С улицы послышались голоса, кто-то звал Никифора и сообщал, что надо бы уже поджигать дом да выдвигаться назад в уездный центр. Другие голоса, впрочем, возражали. Говорили, мол, нечего уже на ночь глядя никуда ехать, переночевать бы здесь, а уж ранним утром и домой. Под общие одобрительные возгласы последнее предложение было принято. Никифор уже совсем спал и не слышал ни этих голосов с улицы, ни пьяного смеха, когда его сообщники сбрасывали тела обоих детей и старика в колодец. Он спал и видел туманные обрывки сновидений: вот он маленький лезет с отцом на голубятню (у них у одних в деревне была голубятня, еще тогда, в царское время), отец хочет достать ему белого голубя, чтоб он подарил тётке к свадьбе. Поднимаются они, значит, по лесенке, а кругом вихри листву крутят, небо серостью и холодом исходит, вороны жирные гаркают. Поднялись, а там вместо птиц сидят немцы. Натурально, с автоматами на груди, трое ваффенских рядовых и тот самый штурмшарфюрер Шойзаль в черной форме, которого Никифору две недели назад видеть в уезде довелось, из дивизии Райх, что прислали в усиление местным для борьбы с партизанами. «Железные люди, эти эсэсовцы, — подумалось тогда Никифору. — Ишь, какой статный! Такие и вправду легко и гордо смотрят, как с небес в адскую расщелину, на унтерменшей. Таким и точно ведь нет надобности копаться в нутре своем в поисках сострадания к выродкам этого гнусного племени. Да, нам еще далеко, нам еще учиться у них и учиться…»

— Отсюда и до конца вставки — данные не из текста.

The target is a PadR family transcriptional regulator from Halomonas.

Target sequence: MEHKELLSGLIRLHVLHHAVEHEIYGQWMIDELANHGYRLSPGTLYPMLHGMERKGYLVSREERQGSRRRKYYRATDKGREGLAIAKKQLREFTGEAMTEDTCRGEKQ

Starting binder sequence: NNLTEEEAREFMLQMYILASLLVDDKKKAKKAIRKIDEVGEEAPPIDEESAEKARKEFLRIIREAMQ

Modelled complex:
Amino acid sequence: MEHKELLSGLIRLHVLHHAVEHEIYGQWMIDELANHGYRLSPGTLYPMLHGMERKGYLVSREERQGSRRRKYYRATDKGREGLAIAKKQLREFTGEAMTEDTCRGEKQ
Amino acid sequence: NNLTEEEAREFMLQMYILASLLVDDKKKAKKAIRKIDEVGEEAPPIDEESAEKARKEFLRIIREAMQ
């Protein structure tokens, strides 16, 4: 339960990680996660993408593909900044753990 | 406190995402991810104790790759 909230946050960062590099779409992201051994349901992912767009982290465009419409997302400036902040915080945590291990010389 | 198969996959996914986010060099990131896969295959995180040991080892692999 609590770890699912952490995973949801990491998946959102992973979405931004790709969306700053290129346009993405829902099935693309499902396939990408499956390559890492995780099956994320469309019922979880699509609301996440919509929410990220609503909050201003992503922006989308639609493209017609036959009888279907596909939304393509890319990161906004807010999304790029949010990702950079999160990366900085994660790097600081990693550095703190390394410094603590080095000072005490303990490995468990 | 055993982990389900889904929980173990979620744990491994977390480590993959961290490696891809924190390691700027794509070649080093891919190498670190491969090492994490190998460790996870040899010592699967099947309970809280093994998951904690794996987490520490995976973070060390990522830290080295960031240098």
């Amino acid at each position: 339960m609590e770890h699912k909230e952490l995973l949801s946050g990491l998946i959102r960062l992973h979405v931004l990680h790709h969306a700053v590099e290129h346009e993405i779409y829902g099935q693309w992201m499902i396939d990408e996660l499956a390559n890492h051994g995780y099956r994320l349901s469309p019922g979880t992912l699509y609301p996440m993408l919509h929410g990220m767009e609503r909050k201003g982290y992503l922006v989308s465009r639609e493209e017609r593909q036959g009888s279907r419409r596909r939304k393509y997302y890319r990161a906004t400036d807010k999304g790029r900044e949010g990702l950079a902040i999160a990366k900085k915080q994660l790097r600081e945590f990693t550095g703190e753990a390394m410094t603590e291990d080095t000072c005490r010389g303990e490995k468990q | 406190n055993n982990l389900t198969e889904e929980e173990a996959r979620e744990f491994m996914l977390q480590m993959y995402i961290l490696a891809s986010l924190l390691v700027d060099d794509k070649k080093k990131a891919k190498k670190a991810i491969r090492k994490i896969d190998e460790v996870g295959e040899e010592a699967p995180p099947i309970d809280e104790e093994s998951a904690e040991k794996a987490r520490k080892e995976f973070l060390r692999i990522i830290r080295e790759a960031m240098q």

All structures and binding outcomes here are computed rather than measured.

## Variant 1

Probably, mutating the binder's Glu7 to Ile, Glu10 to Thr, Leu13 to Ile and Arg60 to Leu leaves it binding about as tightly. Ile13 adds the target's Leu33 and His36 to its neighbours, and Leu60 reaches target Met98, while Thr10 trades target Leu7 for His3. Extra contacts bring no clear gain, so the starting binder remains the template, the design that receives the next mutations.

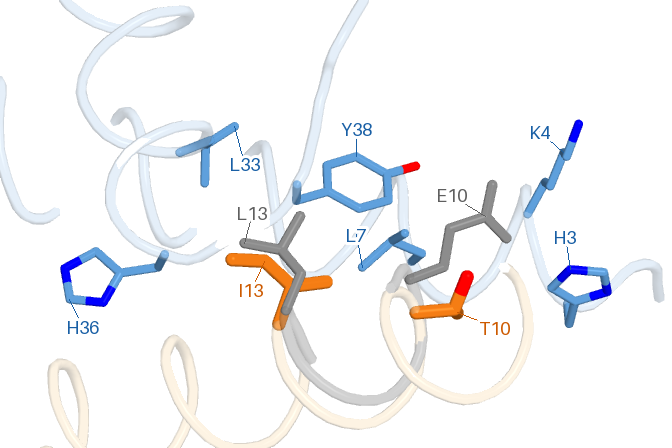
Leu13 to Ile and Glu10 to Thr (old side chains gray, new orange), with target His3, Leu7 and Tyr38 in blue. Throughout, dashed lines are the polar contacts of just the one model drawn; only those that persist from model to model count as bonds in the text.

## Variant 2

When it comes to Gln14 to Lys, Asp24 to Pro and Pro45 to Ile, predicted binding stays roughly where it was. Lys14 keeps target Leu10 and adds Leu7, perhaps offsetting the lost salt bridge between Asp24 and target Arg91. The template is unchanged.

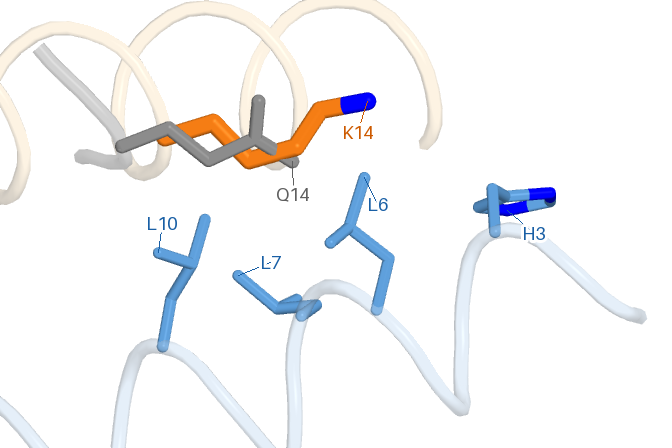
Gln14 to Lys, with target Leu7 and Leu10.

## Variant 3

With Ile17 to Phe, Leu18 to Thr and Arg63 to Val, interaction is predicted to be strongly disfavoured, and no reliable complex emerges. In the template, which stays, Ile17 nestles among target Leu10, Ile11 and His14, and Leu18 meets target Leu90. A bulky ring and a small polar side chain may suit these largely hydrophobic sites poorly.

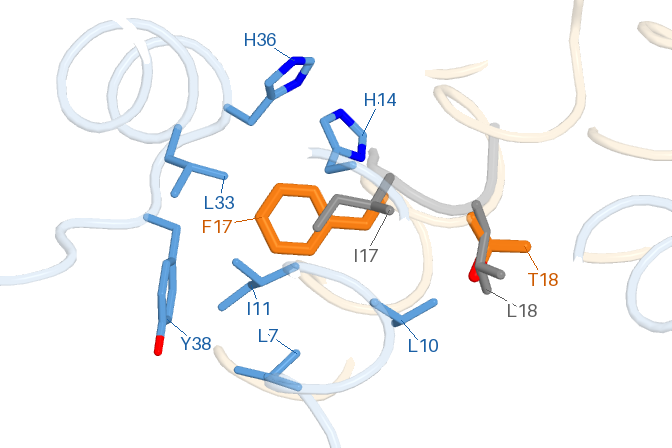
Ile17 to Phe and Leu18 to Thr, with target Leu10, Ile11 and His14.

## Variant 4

Немцы сидят, хохочут, и у каждого в руках стакан со шнапсом. Увидели Никифора с отцом, перестали смеяться и штурмшарфюрер Шойзаль, серьезно так, чуть задрав нос, прогнусавил: «Щто, са холупем прищли, братья меньший?». Остальные трое начали было ржать, но эсэсовец остановил их жестом. «Так фот он, фосьми», — сказал он и пнул сапожищем к ногам отца что-то бело-красное, исковерканное, гадкое. Отец бережно поднял изуродованный птичий труп и злобно посмотрел на Никифора. Немцы снова громко засмеялись, на этот раз все вчетвером. Никифор протянул было ручонку к мертвому голубю, но тот внезапно вскочил, встрепенулся, размотав висящие из разорванного брюшка кишки, и быстрым движением клюнул Никифора в плечо, да так больно, что он проснулся.